Convergence of geometric series factor 3/4 word problem

Question

I came across this problem on AoPS: A rubber ball is dropped from a 100 ft tall building. Each time it bounces, it rises to three quarters its previous height. So, after its first bounce it rises to 75 ft, and after its second bounce it rises to 3/4 of 75 ft, and so on forever. What is the total distance the ball travels? I reduced it to a fairly simple geometric series: $$ \sum\limits_{n = 0}^\infty {100(\frac{3}{4})^{n}} $$ Using $ \sum\limits_{n = 0}^\infty {ax^{n} = \frac{a}{{1-x}}} $ with a=100 and x=3/4, the answer I got was 400 but the answer key said the answer was 700. Did I read the problem wrong and the distance was actually supposed to be measured differently?
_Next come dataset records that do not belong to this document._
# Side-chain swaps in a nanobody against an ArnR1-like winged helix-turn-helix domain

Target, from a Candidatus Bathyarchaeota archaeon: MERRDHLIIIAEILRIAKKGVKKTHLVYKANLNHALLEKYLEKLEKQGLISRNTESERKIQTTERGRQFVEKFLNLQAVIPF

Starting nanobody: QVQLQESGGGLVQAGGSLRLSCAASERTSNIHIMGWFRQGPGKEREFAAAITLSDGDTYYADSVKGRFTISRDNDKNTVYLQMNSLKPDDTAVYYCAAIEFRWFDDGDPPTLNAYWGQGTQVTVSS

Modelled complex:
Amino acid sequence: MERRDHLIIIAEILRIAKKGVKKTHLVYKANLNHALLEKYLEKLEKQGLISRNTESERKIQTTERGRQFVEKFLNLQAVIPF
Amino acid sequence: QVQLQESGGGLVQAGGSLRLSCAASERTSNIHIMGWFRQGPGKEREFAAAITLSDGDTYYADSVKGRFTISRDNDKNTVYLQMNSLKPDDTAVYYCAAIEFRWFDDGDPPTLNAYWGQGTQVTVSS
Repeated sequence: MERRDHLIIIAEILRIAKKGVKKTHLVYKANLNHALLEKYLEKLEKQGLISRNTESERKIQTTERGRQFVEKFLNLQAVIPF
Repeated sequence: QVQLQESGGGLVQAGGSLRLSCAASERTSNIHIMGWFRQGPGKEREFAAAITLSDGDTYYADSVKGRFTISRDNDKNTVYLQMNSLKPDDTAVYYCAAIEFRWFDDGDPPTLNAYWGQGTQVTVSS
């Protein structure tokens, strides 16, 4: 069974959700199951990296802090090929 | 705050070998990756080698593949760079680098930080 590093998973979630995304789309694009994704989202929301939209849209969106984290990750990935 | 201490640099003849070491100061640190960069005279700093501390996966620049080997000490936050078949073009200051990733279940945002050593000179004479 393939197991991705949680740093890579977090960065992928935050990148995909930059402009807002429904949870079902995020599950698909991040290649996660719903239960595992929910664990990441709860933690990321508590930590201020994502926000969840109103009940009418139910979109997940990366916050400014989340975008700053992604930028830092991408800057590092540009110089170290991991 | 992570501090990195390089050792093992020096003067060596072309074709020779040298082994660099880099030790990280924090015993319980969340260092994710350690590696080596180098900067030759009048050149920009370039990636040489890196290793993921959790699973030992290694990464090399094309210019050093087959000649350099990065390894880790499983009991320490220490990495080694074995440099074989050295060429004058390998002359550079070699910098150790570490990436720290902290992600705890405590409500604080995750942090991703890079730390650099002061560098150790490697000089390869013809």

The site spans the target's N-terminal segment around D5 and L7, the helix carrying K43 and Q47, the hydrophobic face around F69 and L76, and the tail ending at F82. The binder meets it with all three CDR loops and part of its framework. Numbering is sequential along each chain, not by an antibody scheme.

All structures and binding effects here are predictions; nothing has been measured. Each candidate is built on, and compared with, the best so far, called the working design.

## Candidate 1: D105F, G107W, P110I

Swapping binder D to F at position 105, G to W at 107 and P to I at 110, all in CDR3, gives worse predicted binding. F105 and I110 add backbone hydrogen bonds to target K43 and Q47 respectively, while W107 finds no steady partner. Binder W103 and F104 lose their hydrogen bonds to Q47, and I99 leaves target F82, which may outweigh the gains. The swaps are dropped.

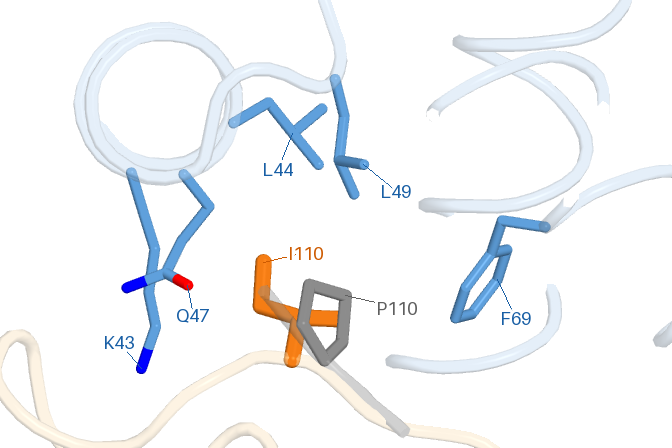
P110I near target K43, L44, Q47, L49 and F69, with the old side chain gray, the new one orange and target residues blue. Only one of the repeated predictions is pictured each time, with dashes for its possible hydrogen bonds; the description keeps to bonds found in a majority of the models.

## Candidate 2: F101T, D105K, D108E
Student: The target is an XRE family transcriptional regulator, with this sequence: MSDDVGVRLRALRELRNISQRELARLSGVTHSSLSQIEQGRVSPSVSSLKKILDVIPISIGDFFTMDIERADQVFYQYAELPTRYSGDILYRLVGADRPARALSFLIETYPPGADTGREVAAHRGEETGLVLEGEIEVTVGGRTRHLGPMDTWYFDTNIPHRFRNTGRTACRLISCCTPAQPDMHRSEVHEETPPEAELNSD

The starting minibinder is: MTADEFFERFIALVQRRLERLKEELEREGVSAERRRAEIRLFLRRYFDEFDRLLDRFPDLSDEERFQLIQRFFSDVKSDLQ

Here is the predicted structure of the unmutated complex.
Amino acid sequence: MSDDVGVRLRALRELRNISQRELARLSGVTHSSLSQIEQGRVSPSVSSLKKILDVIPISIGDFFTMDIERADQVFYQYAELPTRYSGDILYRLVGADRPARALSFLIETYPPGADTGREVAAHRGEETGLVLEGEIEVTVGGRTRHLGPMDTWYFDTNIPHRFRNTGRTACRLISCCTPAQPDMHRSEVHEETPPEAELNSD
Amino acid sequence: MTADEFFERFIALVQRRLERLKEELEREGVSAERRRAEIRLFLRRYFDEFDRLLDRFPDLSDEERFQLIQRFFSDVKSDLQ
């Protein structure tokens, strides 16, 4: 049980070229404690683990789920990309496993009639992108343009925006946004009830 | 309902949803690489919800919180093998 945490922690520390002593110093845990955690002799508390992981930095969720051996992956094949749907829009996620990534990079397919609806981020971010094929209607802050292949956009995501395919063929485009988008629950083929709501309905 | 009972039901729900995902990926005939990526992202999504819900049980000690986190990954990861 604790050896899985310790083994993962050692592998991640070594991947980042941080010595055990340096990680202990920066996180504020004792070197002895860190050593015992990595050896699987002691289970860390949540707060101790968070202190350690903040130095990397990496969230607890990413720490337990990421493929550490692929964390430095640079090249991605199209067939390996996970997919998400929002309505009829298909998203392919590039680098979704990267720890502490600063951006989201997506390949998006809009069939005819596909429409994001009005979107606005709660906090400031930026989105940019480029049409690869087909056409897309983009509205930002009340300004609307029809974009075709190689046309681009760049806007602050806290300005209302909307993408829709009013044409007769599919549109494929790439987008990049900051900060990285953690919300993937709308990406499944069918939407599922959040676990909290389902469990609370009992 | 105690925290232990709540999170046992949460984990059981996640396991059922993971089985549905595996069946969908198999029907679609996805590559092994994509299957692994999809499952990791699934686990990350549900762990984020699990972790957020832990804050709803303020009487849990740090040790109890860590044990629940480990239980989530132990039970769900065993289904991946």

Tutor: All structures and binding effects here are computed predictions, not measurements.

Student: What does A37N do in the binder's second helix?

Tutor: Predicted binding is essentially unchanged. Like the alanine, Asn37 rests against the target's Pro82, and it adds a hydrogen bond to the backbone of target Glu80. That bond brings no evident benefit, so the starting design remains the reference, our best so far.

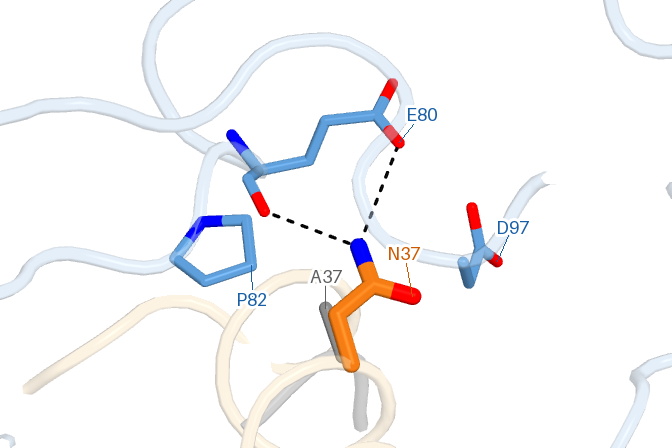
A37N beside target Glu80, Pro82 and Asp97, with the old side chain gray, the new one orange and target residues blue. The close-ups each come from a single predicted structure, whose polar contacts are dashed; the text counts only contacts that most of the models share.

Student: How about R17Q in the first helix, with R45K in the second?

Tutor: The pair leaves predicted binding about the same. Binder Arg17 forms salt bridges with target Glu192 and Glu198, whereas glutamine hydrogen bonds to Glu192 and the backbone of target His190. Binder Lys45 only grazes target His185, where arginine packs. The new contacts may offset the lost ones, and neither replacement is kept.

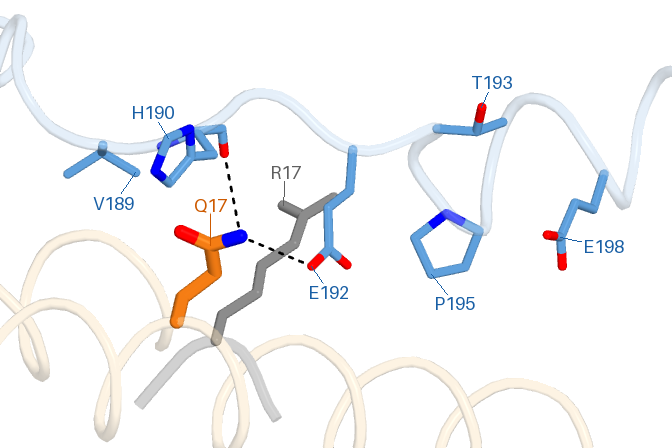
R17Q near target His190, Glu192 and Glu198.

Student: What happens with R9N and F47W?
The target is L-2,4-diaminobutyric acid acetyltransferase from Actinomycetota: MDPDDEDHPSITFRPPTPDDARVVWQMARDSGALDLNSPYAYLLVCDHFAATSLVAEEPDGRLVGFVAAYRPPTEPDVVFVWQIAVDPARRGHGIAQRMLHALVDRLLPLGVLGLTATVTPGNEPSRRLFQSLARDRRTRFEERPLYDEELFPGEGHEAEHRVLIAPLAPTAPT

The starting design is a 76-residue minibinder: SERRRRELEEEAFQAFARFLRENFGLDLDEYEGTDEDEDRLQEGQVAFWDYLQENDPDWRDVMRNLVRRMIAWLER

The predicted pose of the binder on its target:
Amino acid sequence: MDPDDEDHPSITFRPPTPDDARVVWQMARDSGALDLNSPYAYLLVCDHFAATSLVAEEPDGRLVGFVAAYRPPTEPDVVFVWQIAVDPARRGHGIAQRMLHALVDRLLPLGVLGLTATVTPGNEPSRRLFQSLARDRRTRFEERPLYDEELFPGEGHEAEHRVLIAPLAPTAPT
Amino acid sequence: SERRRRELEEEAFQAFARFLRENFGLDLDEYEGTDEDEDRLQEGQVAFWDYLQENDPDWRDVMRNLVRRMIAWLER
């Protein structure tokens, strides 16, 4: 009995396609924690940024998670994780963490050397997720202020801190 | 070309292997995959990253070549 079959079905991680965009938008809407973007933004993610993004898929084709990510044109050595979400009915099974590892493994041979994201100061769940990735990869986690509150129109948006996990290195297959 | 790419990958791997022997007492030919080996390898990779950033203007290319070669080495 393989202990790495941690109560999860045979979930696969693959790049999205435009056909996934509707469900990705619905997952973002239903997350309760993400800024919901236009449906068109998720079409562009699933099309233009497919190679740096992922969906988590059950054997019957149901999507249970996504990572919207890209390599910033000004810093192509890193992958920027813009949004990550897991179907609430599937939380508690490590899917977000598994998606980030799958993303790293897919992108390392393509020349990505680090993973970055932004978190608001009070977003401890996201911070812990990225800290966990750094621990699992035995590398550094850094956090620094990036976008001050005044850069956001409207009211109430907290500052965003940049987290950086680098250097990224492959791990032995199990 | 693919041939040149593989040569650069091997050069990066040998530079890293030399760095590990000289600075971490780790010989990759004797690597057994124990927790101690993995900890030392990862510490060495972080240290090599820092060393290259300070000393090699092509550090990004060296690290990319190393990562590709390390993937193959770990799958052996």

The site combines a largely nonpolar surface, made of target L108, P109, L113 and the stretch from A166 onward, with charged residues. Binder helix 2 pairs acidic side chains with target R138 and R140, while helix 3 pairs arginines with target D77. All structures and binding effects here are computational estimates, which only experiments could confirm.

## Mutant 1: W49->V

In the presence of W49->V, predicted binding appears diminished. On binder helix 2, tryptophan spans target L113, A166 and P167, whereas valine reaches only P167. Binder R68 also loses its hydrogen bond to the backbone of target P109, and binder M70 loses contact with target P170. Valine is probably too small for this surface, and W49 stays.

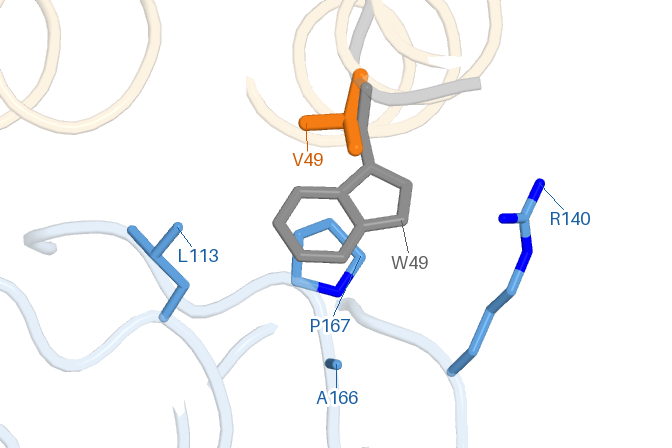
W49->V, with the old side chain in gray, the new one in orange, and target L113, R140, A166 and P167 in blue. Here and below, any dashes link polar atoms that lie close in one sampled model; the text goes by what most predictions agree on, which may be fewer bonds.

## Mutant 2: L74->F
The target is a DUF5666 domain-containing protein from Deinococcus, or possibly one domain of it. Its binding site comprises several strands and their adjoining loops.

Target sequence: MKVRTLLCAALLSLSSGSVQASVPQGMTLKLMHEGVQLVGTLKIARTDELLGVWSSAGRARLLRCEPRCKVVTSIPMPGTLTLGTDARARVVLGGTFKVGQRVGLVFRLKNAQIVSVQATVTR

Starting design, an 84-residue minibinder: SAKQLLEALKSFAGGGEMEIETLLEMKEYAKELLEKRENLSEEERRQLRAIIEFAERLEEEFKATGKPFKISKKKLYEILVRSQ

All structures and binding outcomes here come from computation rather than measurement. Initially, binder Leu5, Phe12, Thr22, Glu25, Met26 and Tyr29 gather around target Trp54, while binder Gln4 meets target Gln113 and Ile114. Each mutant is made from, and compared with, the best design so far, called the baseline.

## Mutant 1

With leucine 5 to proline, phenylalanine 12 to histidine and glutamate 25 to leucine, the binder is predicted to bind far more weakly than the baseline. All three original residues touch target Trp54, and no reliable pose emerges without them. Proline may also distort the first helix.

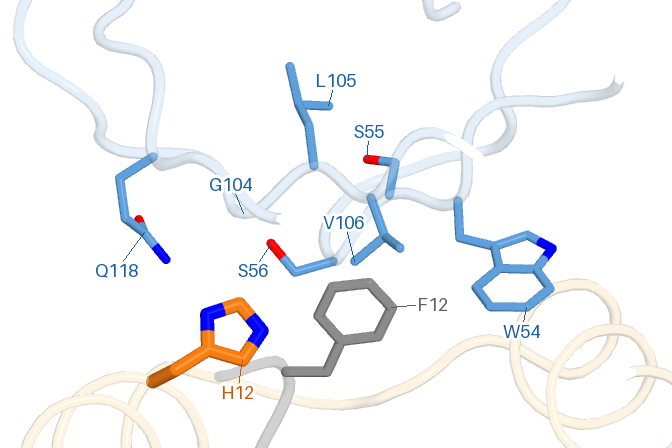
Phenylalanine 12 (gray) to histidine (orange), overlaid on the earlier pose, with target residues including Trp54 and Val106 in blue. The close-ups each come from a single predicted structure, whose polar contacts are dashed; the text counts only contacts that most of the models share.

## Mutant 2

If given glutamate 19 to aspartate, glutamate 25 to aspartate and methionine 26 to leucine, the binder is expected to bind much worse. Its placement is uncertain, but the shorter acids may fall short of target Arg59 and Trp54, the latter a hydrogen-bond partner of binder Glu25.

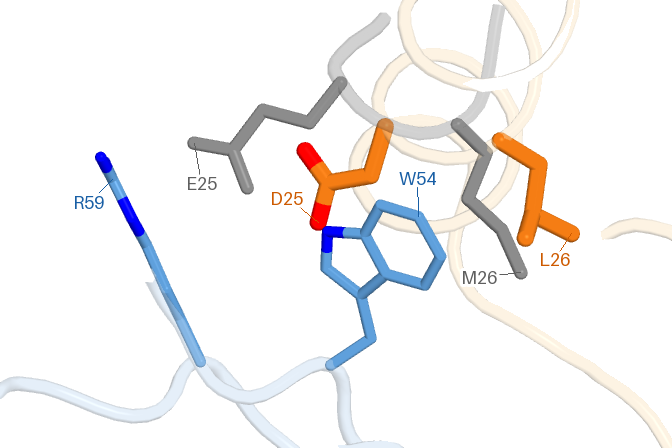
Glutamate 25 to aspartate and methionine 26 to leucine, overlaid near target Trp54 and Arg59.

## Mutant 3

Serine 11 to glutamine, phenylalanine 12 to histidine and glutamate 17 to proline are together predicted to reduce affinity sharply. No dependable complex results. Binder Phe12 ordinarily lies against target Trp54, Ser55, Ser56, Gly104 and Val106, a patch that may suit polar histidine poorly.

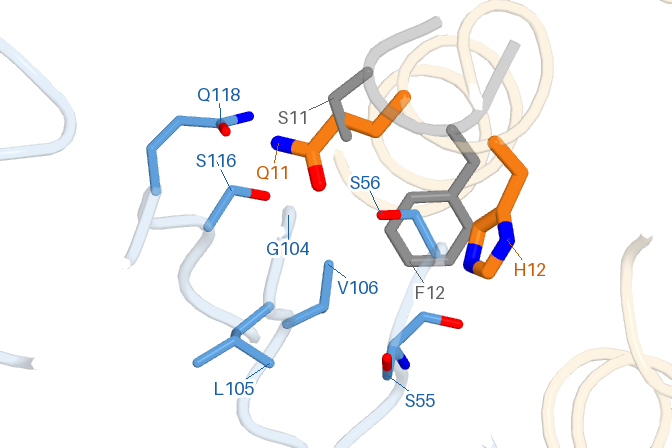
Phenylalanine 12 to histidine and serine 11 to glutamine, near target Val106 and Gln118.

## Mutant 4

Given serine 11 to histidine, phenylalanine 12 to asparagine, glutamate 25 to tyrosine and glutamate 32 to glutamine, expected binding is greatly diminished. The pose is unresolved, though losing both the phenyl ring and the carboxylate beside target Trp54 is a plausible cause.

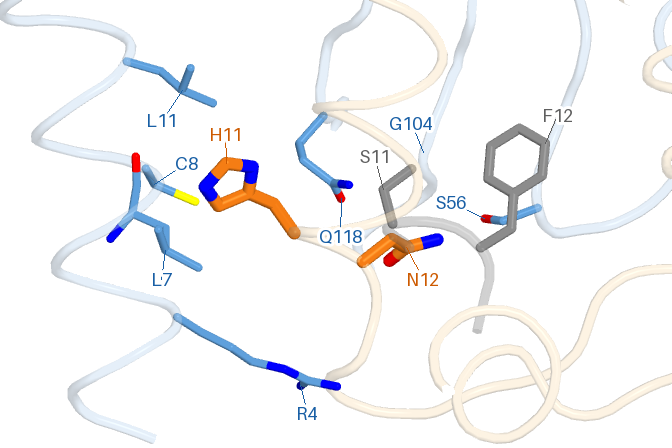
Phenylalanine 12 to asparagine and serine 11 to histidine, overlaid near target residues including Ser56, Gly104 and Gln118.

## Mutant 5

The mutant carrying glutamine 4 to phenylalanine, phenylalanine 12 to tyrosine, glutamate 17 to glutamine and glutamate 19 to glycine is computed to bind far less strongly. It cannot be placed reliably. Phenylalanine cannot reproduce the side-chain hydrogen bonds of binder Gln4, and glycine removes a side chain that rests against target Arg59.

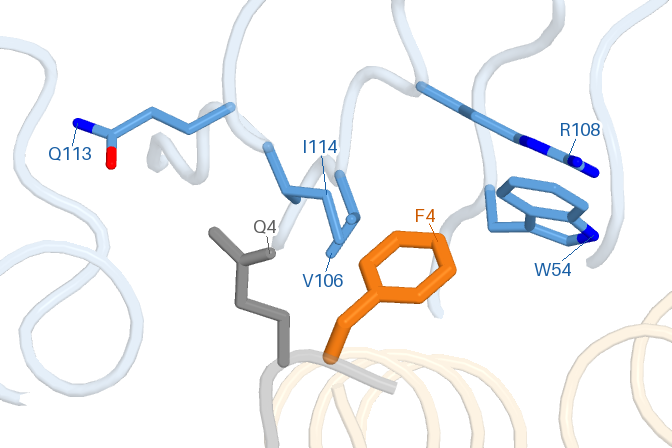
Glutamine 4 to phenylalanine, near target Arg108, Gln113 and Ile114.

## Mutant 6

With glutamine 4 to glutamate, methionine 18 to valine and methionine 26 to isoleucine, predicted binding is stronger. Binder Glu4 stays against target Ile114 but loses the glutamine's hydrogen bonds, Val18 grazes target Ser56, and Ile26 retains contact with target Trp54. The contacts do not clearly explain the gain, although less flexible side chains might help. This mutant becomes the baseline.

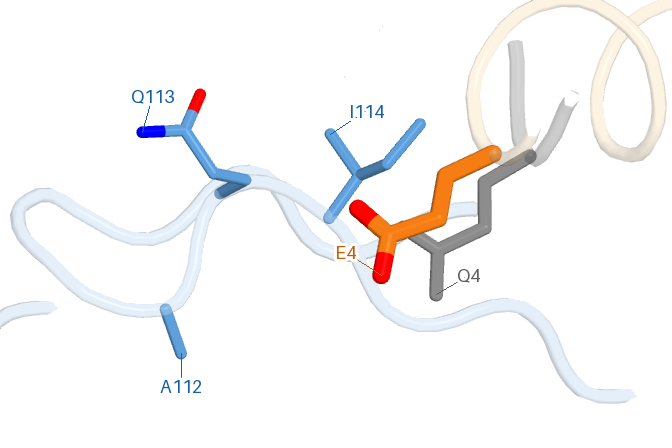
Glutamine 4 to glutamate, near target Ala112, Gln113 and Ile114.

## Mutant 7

I don't think the answer key is wrong since the rest of its answers checked out. Any help would be appreciated. Thx in advance. P.S. Not really sure what tags to put on this so pls add a tag that will fit the question.

Answer 1

You counted only the distance the ball traveled downward on each bounce. The answer key is counting the distance the ball traveled in both directions, up and down.

So, $400$ feet downward and $300$ feet upward adds up to $700$ feet.

Answer 2

If you ignore the first drop and the first rise, i.e. the first $175$ feet, what remains is three quarters of the total.

$$t-175=\frac34t\implies t=700.$$